但这真的一点都不寻常,市长秘书办公室的电话,不是谁都能用的;给纺织厂厂办打电话,不是谁都能打的。
熟悉的嘟嘟声响起,一声,两声,三声。电话那头有人接起来,任平安握着话筒,快速的回答。
“红星纺织厂厂办公室吗?我是市长秘书办公室的。
”她目光扫过桌上的那份行程表,“明天上午九点,市长将会到纺织厂进行视察,请相关单位提前做好准备。”
电话那头愣了一下,随即连声答应。任平安说了声“好”,挂了电话。
她把话筒放回原位,往后退了一步,让出位置,安安静静地坐回自己的椅子上,翻开笔记本。
杨丽华看了她一眼,没说什么,从桌上拿起一叠厚厚的资料,递过去。
不止是纺织厂的,还有钢铁厂的、机械厂的、化肥厂的,涉及整个工业系统。
任平安接过资料认真的看着,杨丽华起身,进了市长办公室。
“市长,明天您去纺织厂视察,我把妇联的干事任平安同志叫上一起去。”
方市长嗯了一声,语气平淡,“你动作倒是快。行吧,明天就让她暂代你的位置,临时充当秘书的角色,到时候再看看合不合适。”
妇联,孔明静手里的人,也不错。
回到外间,杨丽华语气好似带着随意,“平安同志,明天的市长出行,你多上心。我明天可能不会一同前去,到时候你临时充当一下市长的秘书,从头跟到尾。”
临时充当市长秘书,从头跟到尾。这话透露出的意思可不简单。
虽然她只是妇联的干事,也知道,最近市里没什么大动作,方市长更也没有更换秘书的打算。

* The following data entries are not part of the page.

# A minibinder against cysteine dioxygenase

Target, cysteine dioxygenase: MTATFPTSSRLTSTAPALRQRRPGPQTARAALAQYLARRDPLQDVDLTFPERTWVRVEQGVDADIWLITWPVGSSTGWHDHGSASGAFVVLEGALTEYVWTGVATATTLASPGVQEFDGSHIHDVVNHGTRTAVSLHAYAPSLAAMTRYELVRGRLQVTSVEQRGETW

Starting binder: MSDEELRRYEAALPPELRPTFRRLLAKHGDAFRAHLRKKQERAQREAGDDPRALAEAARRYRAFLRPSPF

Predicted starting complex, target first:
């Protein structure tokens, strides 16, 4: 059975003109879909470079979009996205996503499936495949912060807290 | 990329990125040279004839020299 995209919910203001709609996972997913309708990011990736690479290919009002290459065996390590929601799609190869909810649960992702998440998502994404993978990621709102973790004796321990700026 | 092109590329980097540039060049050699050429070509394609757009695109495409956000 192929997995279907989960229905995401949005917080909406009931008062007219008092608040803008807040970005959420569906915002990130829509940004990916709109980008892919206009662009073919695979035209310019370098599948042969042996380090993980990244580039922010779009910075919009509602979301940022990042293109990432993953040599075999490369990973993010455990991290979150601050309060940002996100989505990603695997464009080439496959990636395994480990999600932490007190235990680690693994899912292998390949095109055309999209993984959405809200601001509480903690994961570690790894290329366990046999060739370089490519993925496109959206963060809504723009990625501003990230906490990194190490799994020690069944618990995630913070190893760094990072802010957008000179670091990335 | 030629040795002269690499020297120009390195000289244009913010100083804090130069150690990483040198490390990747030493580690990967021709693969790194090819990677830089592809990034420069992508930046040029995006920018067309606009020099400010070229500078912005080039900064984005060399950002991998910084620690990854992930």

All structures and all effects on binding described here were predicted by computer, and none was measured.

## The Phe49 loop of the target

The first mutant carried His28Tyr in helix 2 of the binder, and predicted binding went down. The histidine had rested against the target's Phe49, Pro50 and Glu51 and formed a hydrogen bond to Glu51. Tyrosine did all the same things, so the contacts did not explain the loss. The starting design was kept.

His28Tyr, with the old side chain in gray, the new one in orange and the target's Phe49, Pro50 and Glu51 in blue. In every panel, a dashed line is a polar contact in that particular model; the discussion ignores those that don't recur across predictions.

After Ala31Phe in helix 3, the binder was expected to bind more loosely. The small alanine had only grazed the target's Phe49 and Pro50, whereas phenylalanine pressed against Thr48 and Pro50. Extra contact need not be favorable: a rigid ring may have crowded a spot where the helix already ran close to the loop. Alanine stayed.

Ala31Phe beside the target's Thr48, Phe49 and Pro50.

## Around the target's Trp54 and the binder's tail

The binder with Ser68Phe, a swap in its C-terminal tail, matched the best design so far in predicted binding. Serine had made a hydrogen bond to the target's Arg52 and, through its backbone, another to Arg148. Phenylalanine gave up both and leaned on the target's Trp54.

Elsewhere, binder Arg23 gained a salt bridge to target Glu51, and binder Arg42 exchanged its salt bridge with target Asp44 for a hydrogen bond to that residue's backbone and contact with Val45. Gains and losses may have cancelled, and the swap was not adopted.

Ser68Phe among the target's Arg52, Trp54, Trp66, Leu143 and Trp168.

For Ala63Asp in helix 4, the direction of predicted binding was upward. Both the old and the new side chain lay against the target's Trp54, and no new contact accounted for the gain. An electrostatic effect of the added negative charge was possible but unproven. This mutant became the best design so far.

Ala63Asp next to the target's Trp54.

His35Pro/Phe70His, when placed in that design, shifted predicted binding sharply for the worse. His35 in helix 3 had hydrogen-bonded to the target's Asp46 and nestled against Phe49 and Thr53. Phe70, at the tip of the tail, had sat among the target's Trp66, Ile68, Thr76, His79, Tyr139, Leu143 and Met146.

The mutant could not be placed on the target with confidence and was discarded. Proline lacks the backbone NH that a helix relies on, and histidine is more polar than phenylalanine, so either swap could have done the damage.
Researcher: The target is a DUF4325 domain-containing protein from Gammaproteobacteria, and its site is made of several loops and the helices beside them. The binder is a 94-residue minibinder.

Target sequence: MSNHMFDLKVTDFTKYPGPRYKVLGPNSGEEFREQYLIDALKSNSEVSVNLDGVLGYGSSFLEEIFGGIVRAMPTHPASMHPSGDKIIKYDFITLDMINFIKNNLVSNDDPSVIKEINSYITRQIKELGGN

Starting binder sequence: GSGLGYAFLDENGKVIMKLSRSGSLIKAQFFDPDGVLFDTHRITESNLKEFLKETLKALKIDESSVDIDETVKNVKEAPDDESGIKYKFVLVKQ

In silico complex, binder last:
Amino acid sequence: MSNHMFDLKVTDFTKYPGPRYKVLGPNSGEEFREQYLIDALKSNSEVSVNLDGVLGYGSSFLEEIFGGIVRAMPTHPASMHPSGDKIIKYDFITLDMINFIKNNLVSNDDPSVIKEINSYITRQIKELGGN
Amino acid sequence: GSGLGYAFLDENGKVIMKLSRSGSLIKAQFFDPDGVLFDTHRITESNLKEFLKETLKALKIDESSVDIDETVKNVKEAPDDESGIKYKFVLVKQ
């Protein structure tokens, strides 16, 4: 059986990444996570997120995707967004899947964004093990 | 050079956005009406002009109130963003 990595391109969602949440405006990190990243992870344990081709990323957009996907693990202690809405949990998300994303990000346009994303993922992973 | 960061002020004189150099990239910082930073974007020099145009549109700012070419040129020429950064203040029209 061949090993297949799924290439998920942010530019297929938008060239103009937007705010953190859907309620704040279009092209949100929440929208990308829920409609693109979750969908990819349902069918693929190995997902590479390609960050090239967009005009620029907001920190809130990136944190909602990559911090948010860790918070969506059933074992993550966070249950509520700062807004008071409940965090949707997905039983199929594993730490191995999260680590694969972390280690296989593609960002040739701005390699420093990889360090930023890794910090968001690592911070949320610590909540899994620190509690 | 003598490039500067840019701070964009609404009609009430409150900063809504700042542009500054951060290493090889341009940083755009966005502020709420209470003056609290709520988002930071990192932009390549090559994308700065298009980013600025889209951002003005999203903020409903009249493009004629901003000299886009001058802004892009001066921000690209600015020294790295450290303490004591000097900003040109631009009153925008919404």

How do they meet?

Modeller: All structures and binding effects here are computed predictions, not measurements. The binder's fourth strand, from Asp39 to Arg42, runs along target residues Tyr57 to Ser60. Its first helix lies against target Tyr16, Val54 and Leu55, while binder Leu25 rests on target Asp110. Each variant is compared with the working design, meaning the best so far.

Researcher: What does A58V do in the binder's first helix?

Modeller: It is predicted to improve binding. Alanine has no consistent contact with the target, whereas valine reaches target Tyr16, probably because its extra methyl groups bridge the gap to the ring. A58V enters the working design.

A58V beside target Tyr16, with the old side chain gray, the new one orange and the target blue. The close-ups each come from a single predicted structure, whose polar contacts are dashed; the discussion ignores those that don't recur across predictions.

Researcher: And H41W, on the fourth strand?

作为市长专职秘书的杨丽华,在什么情况下不会跟随市长出行?
是有紧急事务要处理,还是她的职务变动了?
次日早上,天刚蒙蒙亮,任平安就到了办公室。杨丽华到办公室的时候,任平安刚从车队办公室回来,手里拿着行程单。
八点半,杨丽华站起身,走到方市长办公室门口,轻轻敲了敲门,“市长,八点半了,可以出发了。”
方市长“嗯”了一声,合上手里的文件,站起来,拿起桌上的笔记本和笔,往外走。杨丽华侧身让开,跟在方市长身侧。
“市长,等会儿我跟周局长一辆车,平安同志在前面陪您。”
楼下两辆车已经等候多时,任平安快步上前替方市长打开后排座的车门,看了杨丽华一眼,见对方点头,这才拉开副驾驶的门,坐了上去。
杨丽华上了后面那辆伏尔加,周瑞兴已经坐在后排了,见她上来,往旁边挪了挪,笑着打招呼,“杨秘书,今天怎么不跟市长的车?”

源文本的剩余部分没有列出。